In summary, we conclude that the overall news reports focused on questions rather than conclusions and that the communications pointed out by plaintiffs, when considered in the context of the overall reports and the almost total emphasis on Lloyd's suspicious and protracted activities, were not capable of being understood by a reasonable viewer as intending a defamatory meaning toward these plaintiffs.
For these reasons, the judgment of the court of appeal is reversed, and the judgment of the district court maintaining the motion for summary judgment is reinstated.

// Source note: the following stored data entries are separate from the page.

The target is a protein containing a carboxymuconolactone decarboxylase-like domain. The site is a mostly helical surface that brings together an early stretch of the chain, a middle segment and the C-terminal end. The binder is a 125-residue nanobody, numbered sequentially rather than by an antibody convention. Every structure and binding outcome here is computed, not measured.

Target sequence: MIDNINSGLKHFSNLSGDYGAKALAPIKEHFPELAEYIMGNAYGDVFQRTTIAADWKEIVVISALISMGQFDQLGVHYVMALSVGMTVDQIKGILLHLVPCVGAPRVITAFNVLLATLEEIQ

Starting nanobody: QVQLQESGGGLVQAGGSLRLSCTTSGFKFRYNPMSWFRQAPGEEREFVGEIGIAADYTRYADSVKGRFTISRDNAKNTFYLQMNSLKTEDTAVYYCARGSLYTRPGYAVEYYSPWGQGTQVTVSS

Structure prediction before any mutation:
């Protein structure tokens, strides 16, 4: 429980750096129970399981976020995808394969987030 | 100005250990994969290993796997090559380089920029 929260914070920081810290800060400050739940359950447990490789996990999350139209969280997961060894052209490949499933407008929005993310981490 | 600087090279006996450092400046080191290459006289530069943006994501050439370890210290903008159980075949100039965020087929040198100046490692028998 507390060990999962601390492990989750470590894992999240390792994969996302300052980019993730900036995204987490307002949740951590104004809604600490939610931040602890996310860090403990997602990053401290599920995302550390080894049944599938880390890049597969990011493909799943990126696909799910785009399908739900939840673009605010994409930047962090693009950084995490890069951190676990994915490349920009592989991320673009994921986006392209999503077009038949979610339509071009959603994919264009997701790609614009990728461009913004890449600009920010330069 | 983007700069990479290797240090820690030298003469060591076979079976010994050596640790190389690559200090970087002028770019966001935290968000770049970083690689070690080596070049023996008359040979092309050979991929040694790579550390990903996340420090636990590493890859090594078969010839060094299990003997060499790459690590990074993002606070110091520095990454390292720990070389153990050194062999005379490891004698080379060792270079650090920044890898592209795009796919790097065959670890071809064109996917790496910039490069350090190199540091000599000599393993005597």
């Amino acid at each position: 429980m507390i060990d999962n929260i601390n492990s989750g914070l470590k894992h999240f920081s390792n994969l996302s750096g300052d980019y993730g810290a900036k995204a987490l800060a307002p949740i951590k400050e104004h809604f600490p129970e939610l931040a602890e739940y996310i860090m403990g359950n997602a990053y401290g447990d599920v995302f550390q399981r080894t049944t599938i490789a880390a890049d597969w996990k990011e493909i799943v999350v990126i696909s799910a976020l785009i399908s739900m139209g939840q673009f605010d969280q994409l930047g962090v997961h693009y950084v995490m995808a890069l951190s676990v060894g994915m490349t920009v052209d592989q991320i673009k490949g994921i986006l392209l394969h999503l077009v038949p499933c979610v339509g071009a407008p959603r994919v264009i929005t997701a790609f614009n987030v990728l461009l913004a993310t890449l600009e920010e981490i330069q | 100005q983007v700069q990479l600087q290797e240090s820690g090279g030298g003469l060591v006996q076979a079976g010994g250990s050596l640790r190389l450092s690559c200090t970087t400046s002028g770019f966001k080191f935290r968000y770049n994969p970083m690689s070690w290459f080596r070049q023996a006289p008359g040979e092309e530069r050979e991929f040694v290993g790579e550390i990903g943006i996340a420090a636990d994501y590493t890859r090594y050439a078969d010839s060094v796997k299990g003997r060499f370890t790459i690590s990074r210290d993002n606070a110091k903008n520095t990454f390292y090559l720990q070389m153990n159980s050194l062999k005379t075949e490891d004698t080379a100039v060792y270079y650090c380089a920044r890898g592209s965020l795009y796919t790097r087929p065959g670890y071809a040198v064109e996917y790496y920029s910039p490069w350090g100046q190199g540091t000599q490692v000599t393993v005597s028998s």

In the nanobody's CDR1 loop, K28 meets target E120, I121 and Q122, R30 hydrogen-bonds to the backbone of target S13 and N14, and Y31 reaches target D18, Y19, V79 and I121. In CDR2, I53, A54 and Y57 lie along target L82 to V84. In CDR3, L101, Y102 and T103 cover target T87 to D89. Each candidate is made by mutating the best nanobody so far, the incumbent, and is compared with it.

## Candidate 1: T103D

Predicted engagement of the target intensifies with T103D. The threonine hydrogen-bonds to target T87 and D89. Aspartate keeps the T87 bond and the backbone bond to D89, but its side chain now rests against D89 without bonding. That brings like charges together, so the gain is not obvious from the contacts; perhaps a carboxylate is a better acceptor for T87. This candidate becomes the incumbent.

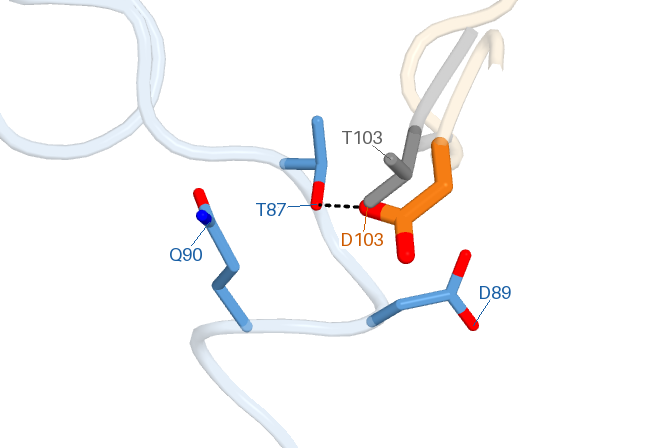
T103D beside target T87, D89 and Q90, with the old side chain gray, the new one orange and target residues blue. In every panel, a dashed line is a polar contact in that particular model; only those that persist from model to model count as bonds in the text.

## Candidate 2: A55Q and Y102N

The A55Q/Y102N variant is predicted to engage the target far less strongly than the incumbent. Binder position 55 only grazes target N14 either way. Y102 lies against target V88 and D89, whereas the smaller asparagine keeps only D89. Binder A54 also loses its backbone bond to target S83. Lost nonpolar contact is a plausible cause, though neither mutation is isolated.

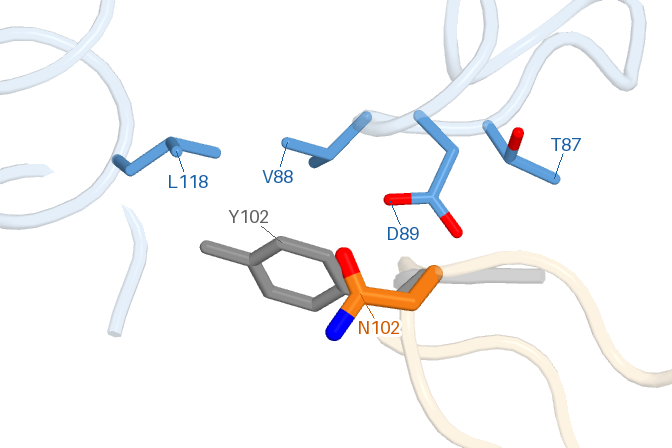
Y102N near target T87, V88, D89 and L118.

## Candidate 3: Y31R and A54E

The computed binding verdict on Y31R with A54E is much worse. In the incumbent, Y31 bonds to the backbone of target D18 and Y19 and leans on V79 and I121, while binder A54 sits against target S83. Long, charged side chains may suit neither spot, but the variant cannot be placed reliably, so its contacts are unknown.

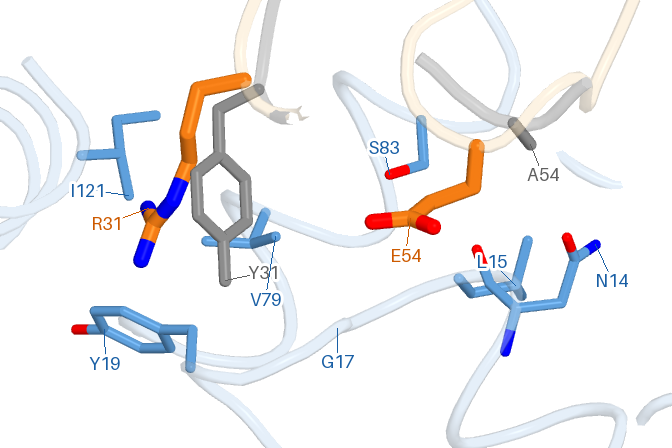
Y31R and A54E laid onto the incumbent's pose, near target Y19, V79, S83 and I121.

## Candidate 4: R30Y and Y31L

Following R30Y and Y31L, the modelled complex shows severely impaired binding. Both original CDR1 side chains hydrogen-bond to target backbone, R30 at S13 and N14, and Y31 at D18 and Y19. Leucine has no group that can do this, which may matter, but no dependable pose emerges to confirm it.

DENNIS, J., concurs with reasons.
I respectfully concur.
I believe that a firmer foundation is available for the greater part of the court's decision, although I cannot say that the majority is incorrect in its analysis in any respect.
Prior to the adoption of our state constitution a plurality of the Supreme Court in Rosenbloom v. Metromedia, 403 U.S. 29, 91 S.Ct. 1811, 29 L.Ed.2d 296 (1971) would have extended the constitutional privilege to "all discussion and communication involving matters of public or general concern, without regard to whether the persons involved are famous or anonymous." Id. at 43, 91 S.Ct. at 1820. The Supreme Court did not clearly retreat from this position until its decision in Gertz v. Robert Welch, Inc., 418 U.S. 323, 94 S.Ct. 2997, 41 L.Ed.2d 789 (1974), decided June 25, 1974, subsequent to the ratification of the 1974 Louisiana Constitution on April 20, 1974. Consequently, it is permissible and appropriate for this court to interpret the Article I, § 7 freedom of expression guarantee to grant broader protection of these important rights than that afforded by the current federal standard, under a criterion similar to that proposed by the Rosenbloom plurality.
Applying a Rosenbloomesque standard and the Mashburn v. Collin, 355 So.2d 879 (La. 1977) summary judgment precepts to the present case, I conclude that (1) the defendant's derogatory expressions relating to the plaintiff attorneys were part of "discussion and communication involving matters of public or general concern," and therefore were privileged under Article I, § 7 of the 1974 Louisiana Constitution unless uttered with knowing or reckless falsity; (2) the plaintiff opponents to summary judgment have not shown that a judge or jury reasonably could find by clear and convincing evidence that most of the alleged defamatory statements were made with knowing and reckless falsity; (3) the defendant's alleged misrepresentation of the district attorney's remarks about Marie Giordano Lloyd's conduct were not defamatory of the plaintiff attorneys for the reasons assigned by the majority opinion.